==== Data
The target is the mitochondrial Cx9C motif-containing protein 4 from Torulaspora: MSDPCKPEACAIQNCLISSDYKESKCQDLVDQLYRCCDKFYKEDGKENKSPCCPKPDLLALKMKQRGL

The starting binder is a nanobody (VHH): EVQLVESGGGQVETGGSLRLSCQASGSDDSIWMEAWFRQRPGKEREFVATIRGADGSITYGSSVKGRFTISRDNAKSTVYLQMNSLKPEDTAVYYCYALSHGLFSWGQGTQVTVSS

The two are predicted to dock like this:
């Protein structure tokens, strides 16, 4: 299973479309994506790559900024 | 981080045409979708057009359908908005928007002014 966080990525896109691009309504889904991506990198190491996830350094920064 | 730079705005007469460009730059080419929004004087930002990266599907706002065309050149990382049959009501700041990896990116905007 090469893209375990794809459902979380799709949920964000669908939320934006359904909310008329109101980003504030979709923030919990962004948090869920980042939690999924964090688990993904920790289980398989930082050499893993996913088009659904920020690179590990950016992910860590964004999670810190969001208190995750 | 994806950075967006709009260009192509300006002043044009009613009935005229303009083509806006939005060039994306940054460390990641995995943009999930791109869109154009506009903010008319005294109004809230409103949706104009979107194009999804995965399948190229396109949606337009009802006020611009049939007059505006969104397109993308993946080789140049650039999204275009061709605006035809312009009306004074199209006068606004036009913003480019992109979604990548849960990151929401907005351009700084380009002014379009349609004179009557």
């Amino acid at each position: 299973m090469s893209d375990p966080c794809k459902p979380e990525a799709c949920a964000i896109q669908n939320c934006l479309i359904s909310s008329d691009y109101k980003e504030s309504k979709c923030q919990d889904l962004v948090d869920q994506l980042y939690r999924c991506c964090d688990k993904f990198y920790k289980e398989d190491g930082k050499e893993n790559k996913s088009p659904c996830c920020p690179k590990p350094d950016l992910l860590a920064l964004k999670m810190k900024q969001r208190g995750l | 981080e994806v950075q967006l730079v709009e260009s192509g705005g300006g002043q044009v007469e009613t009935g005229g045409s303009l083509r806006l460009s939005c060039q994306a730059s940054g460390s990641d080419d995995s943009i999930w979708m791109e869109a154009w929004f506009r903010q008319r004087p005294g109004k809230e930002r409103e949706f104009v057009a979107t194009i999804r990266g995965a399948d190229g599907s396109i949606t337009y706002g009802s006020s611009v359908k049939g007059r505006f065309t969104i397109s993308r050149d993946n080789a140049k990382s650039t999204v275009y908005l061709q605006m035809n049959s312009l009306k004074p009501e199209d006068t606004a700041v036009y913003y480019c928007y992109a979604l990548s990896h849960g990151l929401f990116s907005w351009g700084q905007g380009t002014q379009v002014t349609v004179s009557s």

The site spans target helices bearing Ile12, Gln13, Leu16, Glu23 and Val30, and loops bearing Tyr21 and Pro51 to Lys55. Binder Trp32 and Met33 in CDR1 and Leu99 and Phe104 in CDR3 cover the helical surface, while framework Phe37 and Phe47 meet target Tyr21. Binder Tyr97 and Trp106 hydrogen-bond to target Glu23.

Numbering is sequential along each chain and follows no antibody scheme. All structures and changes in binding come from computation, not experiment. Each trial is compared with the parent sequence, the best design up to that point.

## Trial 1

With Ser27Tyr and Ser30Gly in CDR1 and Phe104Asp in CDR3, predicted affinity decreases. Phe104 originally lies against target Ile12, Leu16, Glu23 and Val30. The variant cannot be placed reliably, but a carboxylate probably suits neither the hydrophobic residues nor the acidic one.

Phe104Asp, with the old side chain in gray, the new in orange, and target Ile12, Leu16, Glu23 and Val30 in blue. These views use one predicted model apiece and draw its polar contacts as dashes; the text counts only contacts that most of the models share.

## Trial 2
========
§ **The task**
In this exercise, repeat the entries above verbatim.

§ **Result of the exercise**
The target is the mitochondrial Cx9C motif-containing protein 4 from Torulaspora: MSDPCKPEACAIQNCLISSDYKESKCQDLVDQLYRCCDKFYKEDGKENKSPCCPKPDLLALKMKQRGL

The starting binder is a nanobody (VHH): EVQLVESGGGQVETGGSLRLSCQASGSDDSIWMEAWFRQRPGKEREFVATIRGADGSITYGSSVKGRFTISRDNAKSTVYLQMNSLKPEDTAVYYCYALSHGLFSWGQGTQVTVSS

The two are predicted to dock like this:
């Protein structure tokens, strides 16, 4: 299973479309994506790559900024 | 981080045409979708057009359908908005928007002014 966080990525896109691009309504889904991506990198190491996830350094920064 | 730079705005007469460009730059080419929004004087930002990266599907706002065309050149990382049959009501700041990896990116905007 090469893209375990794809459902979380799709949920964000669908939320934006359904909310008329109101980003504030979709923030919990962004948090869920980042939690999924964090688990993904920790289980398989930082050499893993996913088009659904920020690179590990950016992910860590964004999670810190969001208190995750 | 994806950075967006709009260009192509300006002043044009009613009935005229303009083509806006939005060039994306940054460390990641995995943009999930791109869109154009506009903010008319005294109004809230409103949706104009979107194009999804995965399948190229396109949606337009009802006020611009049939007059505006969104397109993308993946080789140049650039999204275009061709605006035809312009009306004074199209006068606004036009913003480019992109979604990548849960990151929401907005351009700084380009002014379009349609004179009557």
């Amino acid at each position: 299973m090469s893209d375990p966080c794809k459902p979380e990525a799709c949920a964000i896109q669908n939320c934006l479309i359904s909310s008329d691009y109101k980003e504030s309504k979709c923030q919990d889904l962004v948090d869920q994506l980042y939690r999924c991506c964090d688990k993904f990198y920790k289980e398989d190491g930082k050499e893993n790559k996913s088009p659904c996830c920020p690179k590990p350094d950016l992910l860590a920064l964004k999670m810190k900024q969001r208190g995750l | 981080e994806v950075q967006l730079v709009e260009s192509g705005g300006g002043q044009v007469e009613t009935g005229g045409s303009l083509r806006l460009s939005c060039q994306a730059s940054g460390s990641d080419d995995s943009i999930w979708m791109e869109a154009w929004f506009r903010q008319r004087p005294g109004k809230e930002r409103e949706f104009v057009a979107t194009i999804r990266g995965a399948d190229g599907s396109i949606t337009y706002g009802s006020s611009v359908k049939g007059r505006f065309t969104i397109s993308r050149d993946n080789a140049k990382s650039t999204v275009y908005l061709q605006m035809n049959s312009l009306k004074p009501e199209d006068t606004a700041v036009y913003y480019c928007y992109a979604l990548s990896h849960g990151l929401f990116s907005w351009g700084q905007g380009t002014q379009v002014t349609v004179s009557s």

The site spans target helices bearing Ile12, Gln13, Leu16, Glu23 and Val30, and loops bearing Tyr21 and Pro51 to Lys55. Binder Trp32 and Met33 in CDR1 and Leu99 and Phe104 in CDR3 cover the helical surface, while framework Phe37 and Phe47 meet target Tyr21. Binder Tyr97 and Trp106 hydrogen-bond to target Glu23.

Numbering is sequential along each chain and follows no antibody scheme. All structures and changes in binding come from computation, not experiment. Each trial is compared with the parent sequence, the best design up to that point.

## Trial 1

With Ser27Tyr and Ser30Gly in CDR1 and Phe104Asp in CDR3, predicted affinity decreases. Phe104 originally lies against target Ile12, Leu16, Glu23 and Val30. The variant cannot be placed reliably, but a carboxylate probably suits neither the hydrophobic residues nor the acidic one.

Phe104Asp, with the old side chain in gray, the new in orange, and target Ile12, Leu16, Glu23 and Val30 in blue. These views use one predicted model apiece and draw its polar contacts as dashes; the text counts only contacts that most of the models share.

## Trial 2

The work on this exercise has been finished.